* _DATA FOR THIS EXERCISE_:
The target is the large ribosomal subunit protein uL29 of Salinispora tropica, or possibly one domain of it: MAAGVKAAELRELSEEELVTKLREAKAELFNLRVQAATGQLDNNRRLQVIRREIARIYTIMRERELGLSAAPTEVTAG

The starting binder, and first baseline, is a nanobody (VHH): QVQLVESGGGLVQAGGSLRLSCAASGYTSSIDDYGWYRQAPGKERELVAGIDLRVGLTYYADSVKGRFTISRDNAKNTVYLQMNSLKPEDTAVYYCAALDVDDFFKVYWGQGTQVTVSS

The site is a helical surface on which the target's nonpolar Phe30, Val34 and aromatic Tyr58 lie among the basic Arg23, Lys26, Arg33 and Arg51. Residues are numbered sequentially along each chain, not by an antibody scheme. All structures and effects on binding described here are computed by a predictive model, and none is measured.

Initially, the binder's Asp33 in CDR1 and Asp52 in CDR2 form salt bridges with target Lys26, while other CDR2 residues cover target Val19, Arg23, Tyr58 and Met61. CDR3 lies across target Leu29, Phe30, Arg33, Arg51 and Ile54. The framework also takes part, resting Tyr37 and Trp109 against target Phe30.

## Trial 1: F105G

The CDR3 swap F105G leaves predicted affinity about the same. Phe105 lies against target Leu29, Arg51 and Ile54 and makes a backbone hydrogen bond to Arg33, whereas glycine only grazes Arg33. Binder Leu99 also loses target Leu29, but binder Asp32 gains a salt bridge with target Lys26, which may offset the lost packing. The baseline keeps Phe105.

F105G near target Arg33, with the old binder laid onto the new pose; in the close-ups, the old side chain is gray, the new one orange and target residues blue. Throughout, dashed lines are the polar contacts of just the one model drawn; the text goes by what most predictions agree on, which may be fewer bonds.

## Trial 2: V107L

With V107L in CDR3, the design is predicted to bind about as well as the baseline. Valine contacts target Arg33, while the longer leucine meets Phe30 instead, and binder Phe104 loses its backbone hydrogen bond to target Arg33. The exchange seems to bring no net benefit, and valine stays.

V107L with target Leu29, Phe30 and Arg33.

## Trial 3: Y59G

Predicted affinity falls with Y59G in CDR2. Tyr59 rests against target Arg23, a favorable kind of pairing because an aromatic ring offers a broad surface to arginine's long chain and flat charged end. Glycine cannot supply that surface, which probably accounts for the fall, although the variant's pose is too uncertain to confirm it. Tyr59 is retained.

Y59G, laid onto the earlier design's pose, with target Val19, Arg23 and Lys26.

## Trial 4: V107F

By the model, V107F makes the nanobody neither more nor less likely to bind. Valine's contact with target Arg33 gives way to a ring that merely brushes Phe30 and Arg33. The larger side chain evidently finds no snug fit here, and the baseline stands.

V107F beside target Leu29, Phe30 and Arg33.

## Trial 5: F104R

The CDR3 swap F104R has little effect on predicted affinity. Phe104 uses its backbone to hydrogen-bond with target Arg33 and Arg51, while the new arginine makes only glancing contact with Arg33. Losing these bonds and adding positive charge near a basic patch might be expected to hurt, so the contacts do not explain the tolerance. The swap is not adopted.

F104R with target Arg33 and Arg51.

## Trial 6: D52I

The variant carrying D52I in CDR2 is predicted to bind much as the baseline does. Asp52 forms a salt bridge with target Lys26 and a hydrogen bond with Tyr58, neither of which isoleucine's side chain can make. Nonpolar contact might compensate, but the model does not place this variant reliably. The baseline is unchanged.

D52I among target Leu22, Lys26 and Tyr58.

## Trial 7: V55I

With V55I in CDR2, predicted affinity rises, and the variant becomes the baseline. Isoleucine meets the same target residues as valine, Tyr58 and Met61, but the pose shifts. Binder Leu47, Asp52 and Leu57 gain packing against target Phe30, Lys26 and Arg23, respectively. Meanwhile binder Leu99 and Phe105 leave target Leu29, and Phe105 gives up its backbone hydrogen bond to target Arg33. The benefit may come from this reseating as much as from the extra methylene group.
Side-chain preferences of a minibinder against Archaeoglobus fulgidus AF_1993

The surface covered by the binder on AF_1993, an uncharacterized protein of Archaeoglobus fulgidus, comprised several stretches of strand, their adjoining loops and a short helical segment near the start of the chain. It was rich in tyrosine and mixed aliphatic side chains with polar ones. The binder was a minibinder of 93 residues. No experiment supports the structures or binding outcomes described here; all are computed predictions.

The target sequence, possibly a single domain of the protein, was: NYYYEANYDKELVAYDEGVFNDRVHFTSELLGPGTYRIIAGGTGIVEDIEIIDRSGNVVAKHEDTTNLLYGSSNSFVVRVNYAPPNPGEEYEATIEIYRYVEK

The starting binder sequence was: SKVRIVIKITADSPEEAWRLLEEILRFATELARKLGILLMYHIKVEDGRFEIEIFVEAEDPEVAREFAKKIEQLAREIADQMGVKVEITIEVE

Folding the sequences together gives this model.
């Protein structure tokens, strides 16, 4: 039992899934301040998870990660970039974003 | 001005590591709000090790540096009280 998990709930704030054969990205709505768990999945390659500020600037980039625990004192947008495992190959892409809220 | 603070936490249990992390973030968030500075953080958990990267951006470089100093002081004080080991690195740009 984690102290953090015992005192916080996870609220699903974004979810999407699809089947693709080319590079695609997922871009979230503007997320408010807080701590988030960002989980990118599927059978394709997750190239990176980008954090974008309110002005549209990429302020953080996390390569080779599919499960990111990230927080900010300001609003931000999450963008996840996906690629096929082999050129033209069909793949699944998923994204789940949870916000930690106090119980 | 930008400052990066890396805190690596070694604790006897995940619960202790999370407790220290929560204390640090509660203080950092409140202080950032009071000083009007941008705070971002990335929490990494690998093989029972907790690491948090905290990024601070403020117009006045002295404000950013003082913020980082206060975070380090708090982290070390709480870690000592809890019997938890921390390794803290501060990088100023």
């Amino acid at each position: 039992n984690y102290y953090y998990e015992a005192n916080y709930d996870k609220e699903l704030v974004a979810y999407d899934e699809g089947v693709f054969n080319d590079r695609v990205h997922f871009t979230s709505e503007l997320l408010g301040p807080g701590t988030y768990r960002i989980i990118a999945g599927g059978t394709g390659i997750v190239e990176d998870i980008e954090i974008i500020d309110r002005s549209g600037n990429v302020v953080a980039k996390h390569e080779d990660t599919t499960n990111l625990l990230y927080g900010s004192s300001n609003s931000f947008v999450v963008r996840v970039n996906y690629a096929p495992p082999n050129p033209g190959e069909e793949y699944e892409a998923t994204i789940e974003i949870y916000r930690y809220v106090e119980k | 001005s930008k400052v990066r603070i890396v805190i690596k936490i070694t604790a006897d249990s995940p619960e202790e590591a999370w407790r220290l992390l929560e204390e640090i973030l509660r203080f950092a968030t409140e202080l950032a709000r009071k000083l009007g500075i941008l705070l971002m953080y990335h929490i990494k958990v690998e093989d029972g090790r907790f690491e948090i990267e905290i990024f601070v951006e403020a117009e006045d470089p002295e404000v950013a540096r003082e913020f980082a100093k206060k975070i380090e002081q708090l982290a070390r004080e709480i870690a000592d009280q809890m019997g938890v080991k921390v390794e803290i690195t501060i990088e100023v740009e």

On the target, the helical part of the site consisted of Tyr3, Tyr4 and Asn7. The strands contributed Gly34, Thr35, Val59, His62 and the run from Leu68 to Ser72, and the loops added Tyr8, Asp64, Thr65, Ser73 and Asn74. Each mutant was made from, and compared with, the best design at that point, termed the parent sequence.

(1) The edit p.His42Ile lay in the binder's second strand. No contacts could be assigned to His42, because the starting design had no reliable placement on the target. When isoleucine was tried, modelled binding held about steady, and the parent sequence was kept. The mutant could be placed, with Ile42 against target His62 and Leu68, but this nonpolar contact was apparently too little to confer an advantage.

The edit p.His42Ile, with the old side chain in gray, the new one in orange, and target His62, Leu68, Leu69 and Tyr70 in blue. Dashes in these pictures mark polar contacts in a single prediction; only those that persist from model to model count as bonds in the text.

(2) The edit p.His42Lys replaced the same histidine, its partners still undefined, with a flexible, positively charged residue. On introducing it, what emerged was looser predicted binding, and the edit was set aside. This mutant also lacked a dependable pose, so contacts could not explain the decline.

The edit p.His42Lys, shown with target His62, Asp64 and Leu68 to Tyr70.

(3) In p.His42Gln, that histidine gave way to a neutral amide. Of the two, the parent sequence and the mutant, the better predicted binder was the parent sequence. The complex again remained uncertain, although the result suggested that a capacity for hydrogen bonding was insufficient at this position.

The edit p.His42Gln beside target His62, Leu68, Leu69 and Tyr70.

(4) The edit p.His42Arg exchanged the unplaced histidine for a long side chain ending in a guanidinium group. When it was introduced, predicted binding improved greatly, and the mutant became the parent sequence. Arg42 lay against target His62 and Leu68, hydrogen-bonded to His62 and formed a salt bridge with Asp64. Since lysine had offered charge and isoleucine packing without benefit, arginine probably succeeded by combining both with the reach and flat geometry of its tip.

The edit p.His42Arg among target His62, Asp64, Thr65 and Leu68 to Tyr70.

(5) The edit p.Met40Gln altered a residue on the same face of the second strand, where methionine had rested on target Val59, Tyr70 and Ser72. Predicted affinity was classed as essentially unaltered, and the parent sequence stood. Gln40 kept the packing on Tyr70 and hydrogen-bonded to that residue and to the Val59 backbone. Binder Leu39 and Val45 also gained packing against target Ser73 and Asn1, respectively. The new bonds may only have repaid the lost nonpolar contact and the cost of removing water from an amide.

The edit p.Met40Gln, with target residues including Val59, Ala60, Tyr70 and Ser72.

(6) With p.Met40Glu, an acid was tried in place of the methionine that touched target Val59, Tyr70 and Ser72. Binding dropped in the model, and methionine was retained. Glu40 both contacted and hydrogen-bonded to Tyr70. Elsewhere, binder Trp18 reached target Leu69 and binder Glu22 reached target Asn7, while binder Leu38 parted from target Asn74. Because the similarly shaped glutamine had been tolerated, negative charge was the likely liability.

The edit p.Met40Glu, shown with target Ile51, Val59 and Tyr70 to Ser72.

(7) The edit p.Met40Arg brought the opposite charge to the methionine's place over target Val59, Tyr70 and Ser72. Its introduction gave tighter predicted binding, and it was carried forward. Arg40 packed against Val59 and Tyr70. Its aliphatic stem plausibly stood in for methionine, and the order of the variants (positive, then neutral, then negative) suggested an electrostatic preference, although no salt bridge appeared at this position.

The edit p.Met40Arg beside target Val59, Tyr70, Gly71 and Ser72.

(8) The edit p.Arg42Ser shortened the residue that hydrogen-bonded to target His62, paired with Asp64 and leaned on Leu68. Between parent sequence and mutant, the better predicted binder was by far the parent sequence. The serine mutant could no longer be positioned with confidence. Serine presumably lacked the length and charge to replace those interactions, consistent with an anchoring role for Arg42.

* _AIM OF THE TASK_: Go to the line with "The site is" in the entries above and repeat every line from there through the line with "## Trial 2: V107L", exactly and with no other text.

* _TASK SOLUTION_:
The site is a helical surface on which the target's nonpolar Phe30, Val34 and aromatic Tyr58 lie among the basic Arg23, Lys26, Arg33 and Arg51. Residues are numbered sequentially along each chain, not by an antibody scheme. All structures and effects on binding described here are computed by a predictive model, and none is measured.

Initially, the binder's Asp33 in CDR1 and Asp52 in CDR2 form salt bridges with target Lys26, while other CDR2 residues cover target Val19, Arg23, Tyr58 and Met61. CDR3 lies across target Leu29, Phe30, Arg33, Arg51 and Ile54. The framework also takes part, resting Tyr37 and Trp109 against target Phe30.

## Trial 1: F105G

The CDR3 swap F105G leaves predicted affinity about the same. Phe105 lies against target Leu29, Arg51 and Ile54 and makes a backbone hydrogen bond to Arg33, whereas glycine only grazes Arg33. Binder Leu99 also loses target Leu29, but binder Asp32 gains a salt bridge with target Lys26, which may offset the lost packing. The baseline keeps Phe105.

F105G near target Arg33, with the old binder laid onto the new pose; in the close-ups, the old side chain is gray, the new one orange and target residues blue. Throughout, dashed lines are the polar contacts of just the one model drawn; the text goes by what most predictions agree on, which may be fewer bonds.

## Trial 2: V107L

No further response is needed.